After spending time on the Galapagos Islands studying the origin of various species, former divinest Charles R. Darwin proposed the evolutionary theory of natural selection, a mechanism by which advantageous variations in a population are preserved while unfavorable variations are lost (Berkeley, 2008). As a result of these variations, some individuals are better acclimated to their environment than others. This results in the better-suited individuals outcompeting the less fortunate individuals for resources, and eventually causes genetic types to replace others. Natural selection is ultimately a process that can lead to the evolution of species (Zimmer, 2013).
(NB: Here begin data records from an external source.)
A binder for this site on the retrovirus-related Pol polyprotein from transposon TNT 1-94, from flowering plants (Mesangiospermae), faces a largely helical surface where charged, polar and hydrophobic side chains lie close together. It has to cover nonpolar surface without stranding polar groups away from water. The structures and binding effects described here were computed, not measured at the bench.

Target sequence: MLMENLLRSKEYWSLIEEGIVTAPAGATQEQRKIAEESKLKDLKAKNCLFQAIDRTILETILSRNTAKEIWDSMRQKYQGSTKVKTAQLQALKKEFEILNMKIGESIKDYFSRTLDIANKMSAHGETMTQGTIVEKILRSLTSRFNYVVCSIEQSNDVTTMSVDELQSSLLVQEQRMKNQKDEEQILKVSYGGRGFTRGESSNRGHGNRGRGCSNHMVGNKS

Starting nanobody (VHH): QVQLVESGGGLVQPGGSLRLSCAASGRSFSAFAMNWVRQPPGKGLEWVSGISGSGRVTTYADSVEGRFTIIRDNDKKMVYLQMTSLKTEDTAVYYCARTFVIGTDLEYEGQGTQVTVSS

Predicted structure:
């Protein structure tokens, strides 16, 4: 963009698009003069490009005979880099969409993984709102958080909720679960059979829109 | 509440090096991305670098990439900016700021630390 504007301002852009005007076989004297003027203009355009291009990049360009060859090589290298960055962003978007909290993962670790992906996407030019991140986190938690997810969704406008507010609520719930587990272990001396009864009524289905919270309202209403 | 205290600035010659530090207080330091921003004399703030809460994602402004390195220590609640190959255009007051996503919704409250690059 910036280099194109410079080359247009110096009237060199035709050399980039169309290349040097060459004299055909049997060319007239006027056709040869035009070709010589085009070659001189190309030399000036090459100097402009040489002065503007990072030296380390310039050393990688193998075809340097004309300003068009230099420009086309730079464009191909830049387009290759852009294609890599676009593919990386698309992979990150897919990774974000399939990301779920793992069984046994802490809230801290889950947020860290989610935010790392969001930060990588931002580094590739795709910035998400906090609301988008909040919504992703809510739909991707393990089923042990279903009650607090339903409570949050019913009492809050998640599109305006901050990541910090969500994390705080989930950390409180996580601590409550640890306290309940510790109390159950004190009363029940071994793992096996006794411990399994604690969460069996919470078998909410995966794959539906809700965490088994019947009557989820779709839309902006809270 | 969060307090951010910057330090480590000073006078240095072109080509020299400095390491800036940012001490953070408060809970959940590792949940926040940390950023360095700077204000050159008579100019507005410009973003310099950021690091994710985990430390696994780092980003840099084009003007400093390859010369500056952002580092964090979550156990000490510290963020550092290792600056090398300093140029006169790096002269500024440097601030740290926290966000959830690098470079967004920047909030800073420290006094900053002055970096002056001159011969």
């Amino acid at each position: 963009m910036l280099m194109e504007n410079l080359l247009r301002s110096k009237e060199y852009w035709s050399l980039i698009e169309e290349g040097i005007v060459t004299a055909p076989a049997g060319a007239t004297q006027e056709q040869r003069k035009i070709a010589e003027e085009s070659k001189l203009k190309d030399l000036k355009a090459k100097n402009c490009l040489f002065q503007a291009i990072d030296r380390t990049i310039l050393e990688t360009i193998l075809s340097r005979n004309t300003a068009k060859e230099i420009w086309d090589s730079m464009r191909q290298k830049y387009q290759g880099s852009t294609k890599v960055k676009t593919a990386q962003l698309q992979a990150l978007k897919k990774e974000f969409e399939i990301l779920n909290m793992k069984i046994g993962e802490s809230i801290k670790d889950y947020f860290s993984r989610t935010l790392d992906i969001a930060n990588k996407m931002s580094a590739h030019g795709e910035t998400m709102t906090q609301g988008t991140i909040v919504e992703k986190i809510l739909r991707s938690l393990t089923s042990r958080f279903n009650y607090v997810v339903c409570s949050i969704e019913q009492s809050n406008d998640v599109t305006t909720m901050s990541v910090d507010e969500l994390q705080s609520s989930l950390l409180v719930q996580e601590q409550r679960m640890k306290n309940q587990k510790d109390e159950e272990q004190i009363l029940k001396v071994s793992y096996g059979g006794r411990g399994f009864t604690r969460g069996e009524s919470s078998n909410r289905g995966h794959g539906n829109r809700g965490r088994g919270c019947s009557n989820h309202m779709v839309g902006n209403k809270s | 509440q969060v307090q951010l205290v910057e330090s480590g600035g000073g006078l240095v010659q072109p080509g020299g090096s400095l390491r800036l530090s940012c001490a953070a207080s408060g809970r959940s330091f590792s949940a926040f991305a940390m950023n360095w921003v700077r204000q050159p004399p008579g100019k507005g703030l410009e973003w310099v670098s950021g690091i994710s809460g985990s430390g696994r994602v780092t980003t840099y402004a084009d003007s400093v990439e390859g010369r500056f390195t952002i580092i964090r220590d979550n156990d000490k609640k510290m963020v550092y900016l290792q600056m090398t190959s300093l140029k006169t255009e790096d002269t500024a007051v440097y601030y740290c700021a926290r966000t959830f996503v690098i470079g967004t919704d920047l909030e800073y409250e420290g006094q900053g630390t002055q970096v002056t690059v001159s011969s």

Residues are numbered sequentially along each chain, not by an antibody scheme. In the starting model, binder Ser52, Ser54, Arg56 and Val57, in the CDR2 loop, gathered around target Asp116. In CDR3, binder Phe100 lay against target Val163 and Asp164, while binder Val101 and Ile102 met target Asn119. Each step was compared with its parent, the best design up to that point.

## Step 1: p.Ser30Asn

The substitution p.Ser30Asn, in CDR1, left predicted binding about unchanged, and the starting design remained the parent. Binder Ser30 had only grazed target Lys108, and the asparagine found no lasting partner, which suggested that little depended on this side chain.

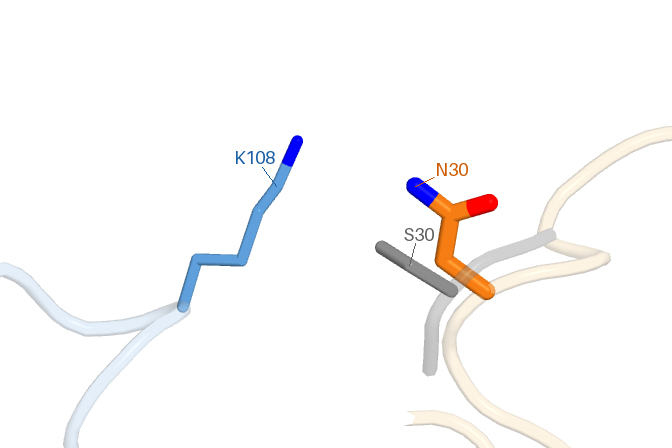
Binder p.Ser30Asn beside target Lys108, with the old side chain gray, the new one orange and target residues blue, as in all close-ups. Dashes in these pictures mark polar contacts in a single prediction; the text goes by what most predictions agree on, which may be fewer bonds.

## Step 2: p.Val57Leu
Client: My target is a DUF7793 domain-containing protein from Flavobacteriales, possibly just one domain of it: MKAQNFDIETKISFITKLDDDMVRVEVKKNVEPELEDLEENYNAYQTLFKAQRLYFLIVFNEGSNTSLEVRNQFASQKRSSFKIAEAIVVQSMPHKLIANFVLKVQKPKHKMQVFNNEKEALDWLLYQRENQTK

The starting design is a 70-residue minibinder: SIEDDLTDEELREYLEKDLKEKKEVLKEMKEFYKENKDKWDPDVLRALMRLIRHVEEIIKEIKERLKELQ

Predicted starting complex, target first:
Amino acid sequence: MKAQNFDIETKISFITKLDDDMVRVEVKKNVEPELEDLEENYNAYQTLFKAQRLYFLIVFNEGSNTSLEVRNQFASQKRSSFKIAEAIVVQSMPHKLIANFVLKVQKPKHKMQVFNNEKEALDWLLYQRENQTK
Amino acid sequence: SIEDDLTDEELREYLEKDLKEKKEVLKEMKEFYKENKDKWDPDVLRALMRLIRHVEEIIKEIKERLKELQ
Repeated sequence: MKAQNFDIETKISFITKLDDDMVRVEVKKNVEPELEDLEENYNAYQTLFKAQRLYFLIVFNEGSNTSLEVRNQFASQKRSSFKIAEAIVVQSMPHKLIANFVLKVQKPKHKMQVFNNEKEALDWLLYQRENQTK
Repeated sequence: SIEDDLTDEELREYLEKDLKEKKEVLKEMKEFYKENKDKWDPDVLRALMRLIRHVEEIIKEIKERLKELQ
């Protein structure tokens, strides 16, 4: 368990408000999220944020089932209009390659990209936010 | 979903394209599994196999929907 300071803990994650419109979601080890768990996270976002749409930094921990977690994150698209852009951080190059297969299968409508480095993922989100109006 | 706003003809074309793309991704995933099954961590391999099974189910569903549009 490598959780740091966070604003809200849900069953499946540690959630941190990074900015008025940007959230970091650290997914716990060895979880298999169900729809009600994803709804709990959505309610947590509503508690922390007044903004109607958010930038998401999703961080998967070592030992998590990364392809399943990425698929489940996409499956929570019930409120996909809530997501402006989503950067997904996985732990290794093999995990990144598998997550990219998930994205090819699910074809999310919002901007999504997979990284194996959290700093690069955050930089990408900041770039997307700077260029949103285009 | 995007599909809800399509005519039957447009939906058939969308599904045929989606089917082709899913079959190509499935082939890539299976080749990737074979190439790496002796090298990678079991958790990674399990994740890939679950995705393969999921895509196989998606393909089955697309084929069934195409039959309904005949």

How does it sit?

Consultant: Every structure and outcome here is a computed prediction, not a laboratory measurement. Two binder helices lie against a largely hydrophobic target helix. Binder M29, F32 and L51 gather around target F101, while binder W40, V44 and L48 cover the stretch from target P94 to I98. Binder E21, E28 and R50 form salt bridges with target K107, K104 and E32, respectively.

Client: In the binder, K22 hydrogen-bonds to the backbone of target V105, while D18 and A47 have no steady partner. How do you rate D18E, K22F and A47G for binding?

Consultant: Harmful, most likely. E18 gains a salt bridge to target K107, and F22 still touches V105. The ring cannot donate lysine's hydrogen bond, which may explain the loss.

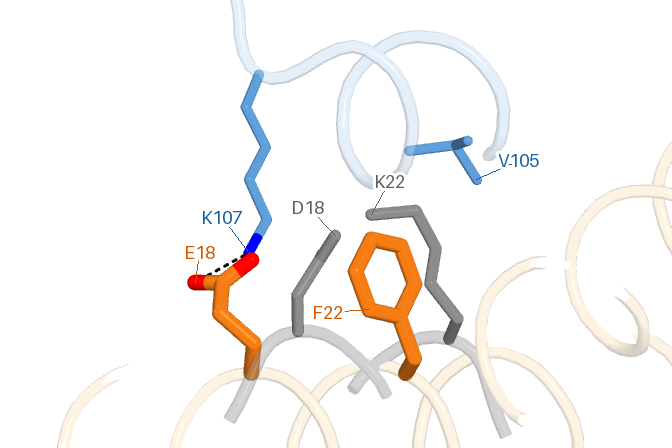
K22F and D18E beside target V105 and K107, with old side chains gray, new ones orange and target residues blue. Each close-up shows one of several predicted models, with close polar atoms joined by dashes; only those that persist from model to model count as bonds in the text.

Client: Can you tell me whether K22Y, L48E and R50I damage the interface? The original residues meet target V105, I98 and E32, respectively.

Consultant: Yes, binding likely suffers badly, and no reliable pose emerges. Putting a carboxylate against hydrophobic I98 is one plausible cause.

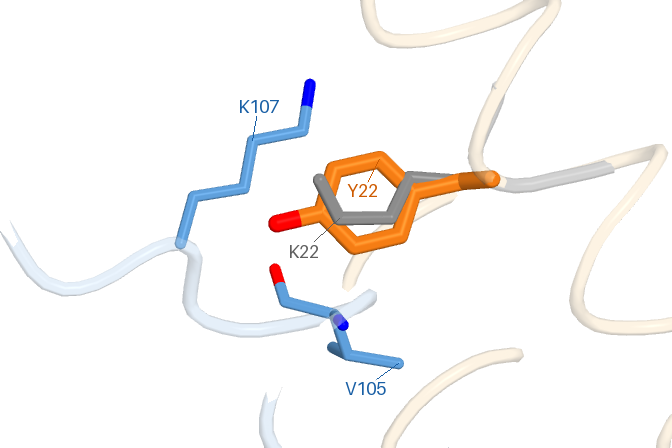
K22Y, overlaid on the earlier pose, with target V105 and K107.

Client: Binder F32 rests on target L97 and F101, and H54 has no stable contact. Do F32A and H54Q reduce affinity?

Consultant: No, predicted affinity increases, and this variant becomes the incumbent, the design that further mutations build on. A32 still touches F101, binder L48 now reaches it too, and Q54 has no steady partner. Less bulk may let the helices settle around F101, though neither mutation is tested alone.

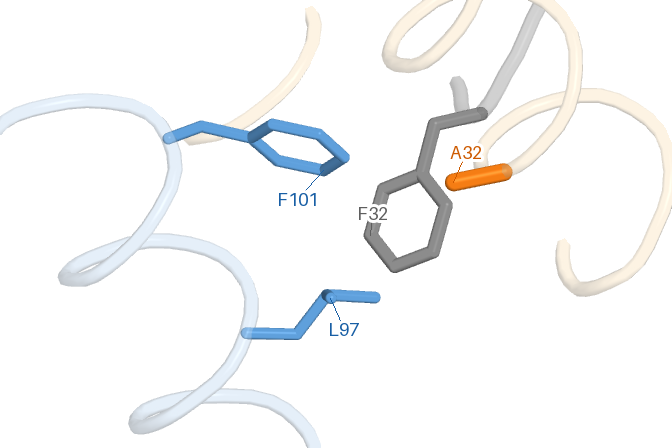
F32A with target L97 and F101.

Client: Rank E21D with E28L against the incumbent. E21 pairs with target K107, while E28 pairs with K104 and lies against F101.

One key aspect of natural selection is that it can create variation across the geographical range of a population by the transfer of alleles. This is known as gene flow, and according to scientist James Mallet, “gene flow is caused by…the movement or dispersal of whole organisms or genomes from one population to another.” The rate at which alleles move between populations and the amount of gene flow that occurs depends on how far individual organisms travel (Mallet).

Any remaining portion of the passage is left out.